Мусор есть особая форма необходимости в политическом масштабе Ленина, которому требуется обесценить существующую национальную культуру ради «новой плоти» интернационала (не путать с глобализацией): 

«Весь Мир насилья мы разрушим

До основанья, а затем

Мы наш, мы новый Мир построим:

Кто был ничем, тот станет всем».

Пространство небытия (никто, ничем, ниоткуда…), на котором пытались основать «новый мир» последователи идей коммунизма, начинается с хаоса, а хаос с вандализма и разорения существующего мироустройства, выпадающего осадком в виде мусора под ноги обезумевшей толпы, вследствие проводимых разрушений. Никто не будет убирать, да и некому, для данного факта требуется культурное воспитание (т.е. обуздание своих животных нравов), которое еще не раскрылось в новом направление общественного устройства в форме пролетарской этики. Но в дальнейшем все будет убрано и наведен необходимый порядок – весь мусор отправлен на переработку при содействии новой животрепещущей силы полит-бытия (теперь все культурное существование определено префиксом полит-… полит-философия, полит-экономия, полит-история, полит-лингвистика, полит-сознание, полит-нравственность…).

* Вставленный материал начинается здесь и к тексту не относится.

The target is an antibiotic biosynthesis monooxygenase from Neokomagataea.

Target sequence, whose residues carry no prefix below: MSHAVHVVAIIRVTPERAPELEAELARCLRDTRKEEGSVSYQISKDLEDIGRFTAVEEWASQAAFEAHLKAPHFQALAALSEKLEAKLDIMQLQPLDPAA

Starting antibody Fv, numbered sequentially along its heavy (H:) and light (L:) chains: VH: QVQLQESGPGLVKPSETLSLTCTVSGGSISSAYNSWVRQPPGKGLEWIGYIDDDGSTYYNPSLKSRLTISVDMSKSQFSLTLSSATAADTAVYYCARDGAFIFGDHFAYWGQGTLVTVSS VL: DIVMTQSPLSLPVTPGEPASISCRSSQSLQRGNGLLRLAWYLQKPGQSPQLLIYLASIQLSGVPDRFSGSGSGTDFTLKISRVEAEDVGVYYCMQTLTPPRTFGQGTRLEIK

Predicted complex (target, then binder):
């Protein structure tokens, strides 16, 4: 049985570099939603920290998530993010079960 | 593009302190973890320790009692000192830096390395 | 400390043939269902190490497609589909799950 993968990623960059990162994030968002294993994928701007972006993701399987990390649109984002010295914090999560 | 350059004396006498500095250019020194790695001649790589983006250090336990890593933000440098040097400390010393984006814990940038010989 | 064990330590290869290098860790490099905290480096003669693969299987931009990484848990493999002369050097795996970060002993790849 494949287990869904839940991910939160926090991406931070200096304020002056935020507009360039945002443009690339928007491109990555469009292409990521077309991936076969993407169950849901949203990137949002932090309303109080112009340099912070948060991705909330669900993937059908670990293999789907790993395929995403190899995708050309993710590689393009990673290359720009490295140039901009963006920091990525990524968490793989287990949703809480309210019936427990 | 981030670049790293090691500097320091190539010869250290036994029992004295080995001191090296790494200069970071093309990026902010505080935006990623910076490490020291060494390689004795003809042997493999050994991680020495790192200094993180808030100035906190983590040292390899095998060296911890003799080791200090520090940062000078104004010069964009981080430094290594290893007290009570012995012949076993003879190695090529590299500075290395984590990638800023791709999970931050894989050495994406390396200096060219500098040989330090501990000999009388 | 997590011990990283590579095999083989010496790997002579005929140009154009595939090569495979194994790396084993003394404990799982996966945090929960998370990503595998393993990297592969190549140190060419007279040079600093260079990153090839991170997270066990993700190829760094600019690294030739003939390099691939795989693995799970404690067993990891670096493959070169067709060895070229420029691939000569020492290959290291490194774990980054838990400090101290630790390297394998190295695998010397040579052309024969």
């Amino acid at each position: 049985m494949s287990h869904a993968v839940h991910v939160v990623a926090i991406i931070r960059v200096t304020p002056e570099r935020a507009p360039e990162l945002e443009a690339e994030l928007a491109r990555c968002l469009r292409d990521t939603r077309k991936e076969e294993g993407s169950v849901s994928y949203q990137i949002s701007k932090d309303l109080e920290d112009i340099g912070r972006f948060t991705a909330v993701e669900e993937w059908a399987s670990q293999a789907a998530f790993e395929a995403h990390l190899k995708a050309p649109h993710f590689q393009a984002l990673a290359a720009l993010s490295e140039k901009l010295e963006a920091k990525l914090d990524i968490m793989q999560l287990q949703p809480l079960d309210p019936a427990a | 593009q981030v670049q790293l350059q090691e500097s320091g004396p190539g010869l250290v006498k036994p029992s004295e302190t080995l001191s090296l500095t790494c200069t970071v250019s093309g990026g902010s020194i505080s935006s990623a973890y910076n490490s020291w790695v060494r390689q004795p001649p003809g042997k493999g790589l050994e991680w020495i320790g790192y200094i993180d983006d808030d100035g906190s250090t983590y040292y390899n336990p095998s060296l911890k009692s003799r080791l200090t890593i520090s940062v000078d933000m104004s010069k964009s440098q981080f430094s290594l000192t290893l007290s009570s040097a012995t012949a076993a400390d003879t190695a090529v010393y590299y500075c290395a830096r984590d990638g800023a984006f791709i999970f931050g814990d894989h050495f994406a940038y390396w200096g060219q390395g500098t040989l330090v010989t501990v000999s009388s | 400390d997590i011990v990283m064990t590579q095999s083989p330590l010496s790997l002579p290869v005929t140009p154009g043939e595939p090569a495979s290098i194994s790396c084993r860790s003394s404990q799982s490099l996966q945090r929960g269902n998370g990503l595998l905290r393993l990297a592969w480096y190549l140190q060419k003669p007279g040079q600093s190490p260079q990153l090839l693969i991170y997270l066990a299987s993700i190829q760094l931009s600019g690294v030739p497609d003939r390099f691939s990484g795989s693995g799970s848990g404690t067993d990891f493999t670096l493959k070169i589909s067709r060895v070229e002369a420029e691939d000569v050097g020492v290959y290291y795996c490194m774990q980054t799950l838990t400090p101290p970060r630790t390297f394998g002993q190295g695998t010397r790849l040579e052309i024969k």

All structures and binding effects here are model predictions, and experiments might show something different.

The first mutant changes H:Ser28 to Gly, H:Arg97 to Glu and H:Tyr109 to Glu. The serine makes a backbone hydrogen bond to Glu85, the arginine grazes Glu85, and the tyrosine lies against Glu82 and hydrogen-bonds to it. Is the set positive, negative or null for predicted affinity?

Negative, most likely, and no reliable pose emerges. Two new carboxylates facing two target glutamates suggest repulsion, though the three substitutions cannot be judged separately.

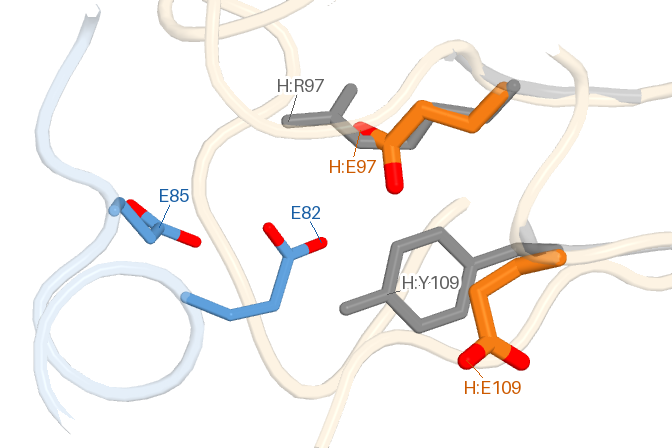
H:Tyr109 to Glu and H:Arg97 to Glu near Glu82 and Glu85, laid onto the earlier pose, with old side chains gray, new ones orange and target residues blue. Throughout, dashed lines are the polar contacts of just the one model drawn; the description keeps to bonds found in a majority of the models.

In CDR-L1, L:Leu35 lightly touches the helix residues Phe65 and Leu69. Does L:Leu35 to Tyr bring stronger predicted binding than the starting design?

Трудно не заметить художественной особенности трех изображенных фигур Ленина – они практически близнецы, клонированные при содействии кисти Бродского.

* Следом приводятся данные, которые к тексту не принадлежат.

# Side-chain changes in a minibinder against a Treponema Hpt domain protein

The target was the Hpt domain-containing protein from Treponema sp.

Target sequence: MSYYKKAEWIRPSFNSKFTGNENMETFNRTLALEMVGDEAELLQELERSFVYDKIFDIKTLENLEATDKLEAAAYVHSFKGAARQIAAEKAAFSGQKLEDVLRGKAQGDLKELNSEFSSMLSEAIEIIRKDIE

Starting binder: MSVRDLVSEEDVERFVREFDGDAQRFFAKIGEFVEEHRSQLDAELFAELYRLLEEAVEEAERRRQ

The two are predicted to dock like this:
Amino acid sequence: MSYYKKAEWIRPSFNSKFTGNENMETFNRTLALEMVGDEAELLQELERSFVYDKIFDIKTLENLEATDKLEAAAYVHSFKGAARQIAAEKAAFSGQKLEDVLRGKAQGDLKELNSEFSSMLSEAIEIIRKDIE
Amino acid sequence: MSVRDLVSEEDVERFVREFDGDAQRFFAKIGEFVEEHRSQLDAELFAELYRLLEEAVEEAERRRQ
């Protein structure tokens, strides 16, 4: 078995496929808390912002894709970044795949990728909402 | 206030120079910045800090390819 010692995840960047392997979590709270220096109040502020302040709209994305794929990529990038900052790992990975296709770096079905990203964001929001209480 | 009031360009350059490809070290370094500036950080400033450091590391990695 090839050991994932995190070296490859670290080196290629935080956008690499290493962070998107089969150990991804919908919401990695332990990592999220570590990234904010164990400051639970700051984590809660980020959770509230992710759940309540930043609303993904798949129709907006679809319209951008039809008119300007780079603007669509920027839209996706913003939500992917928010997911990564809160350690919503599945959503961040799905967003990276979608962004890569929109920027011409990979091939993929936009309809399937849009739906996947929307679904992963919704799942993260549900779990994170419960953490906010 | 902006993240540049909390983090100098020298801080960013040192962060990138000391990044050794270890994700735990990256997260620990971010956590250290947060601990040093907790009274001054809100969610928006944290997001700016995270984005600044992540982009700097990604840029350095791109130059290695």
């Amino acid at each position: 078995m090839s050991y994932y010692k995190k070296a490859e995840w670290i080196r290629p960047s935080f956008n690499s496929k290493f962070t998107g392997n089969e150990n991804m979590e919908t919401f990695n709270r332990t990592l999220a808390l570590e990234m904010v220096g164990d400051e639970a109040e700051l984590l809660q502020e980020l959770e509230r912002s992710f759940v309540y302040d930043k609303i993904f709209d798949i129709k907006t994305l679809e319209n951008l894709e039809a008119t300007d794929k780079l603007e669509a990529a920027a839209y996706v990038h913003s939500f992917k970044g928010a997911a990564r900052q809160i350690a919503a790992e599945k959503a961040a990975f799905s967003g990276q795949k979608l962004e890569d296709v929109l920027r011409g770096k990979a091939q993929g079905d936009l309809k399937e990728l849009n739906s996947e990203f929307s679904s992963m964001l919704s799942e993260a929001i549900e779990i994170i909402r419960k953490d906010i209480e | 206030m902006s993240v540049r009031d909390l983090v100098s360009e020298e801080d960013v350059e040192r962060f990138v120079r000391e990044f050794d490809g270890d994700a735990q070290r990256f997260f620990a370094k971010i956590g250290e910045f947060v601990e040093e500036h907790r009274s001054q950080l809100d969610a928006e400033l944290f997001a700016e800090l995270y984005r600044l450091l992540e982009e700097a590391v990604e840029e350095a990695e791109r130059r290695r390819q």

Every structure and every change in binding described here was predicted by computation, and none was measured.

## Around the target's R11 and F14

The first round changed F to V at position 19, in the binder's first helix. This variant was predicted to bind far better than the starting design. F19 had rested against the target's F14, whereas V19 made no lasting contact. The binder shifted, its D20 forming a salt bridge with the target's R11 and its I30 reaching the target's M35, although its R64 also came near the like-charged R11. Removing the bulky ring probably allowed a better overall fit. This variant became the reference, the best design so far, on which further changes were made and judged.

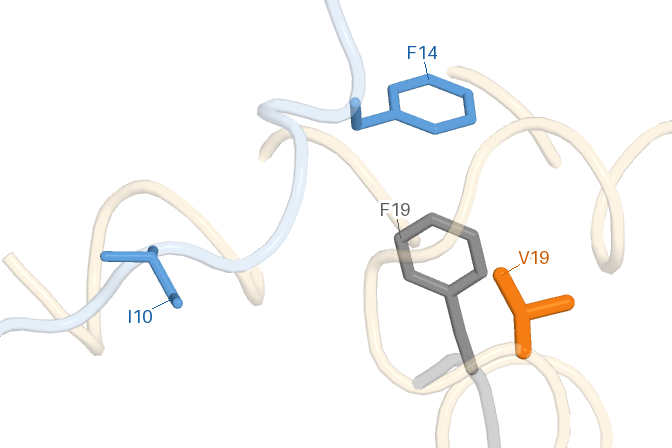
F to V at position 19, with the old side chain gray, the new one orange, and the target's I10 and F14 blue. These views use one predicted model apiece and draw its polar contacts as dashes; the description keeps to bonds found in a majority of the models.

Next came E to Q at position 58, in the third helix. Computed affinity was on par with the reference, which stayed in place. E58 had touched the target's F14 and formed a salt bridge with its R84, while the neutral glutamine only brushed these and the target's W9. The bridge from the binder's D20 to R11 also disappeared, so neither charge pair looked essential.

Корней Чуковский делится воспоминаниями на страницах своего дневника: «посетил Бродского Исаака Израилевича <…> Ах, как пышно он живёт – и как нудно! Уже в прихожей висят у него портреты и портретики Ленина, сфабрикованные им по разным ценам, а в столовой — которая и служит ему мастерской — некуда деваться от “расстрела коммунистов в Баку”… И самое ужасное, что таких картин у него несколько дюжин. Тут же на мольбертах холсты, и какие-то мазилки быстро и ловко делают копии с этой картины, а Бродский чуть-чуть поправляет эти копии и ставит на них свою фамилию. Ему заказано 60 одинаковых „расстрелов“ в клубы, сельсоветы и т. д., и он пишет эти картины чужими руками, ставит на них своё имя и живёт припеваючи. Все „расстрелы“ в чёрных рамках».

Расстрел 26 бакинских комиссаров – это отдельный апофеоз художественного творчества И. Бродского, когда культурно-исторический факт, выраженный политической трагедией, превращается в «пропагандистский изыск» революционной эстетики. 

Некоторые исследователи творчества Бродского, а также его современники указывали, что Исаак действительно «верил в то, что делал <…> и восхищался советской властью», но, как правило, искреннее восхищение каким-либо феноменом в качестве чувственного выражения не терпит тиражирования, как это делал Бродский, особенно производство подобного «восхищения» через конвейер своих подмастерьев. Массовая редупликация (воспроизводство) образа определена патологией фанатизма или фетишизма, тиражирующих количественное распространение эстетического безвкусия, возводящего на пьедестал культовой выразительности пустую, бессмысленную по содержанию форму (которая в целях воздействия, должна быть как можно больше по размерам и как можно ярче по цвету, а самое главное – защищать и укреплять носителя массового сознания от собственного мышления). Массовость противопоставлена уникальности, но уникальность отражает идею в сфере чувственного проявления с развитием созерцательной перспективы, а массовость полагает движение по устроенному коридору ясных и понятных комиксов художественно-одномерного сознания с направлением по пути идеологического маршрута.   

В завершении может возникнуть вопрос: – для каких целей была приведена картина-эскиз (та, которая потемнее) с Лениным? Поскольку ее философско-эстетического измерения в тексте статьи практически не представлено! Ответ чрезмерно прост – приведите Ваше собственное рассуждение о данном феномене в сравнении с вышеизложенным, ракурс очень выразительный!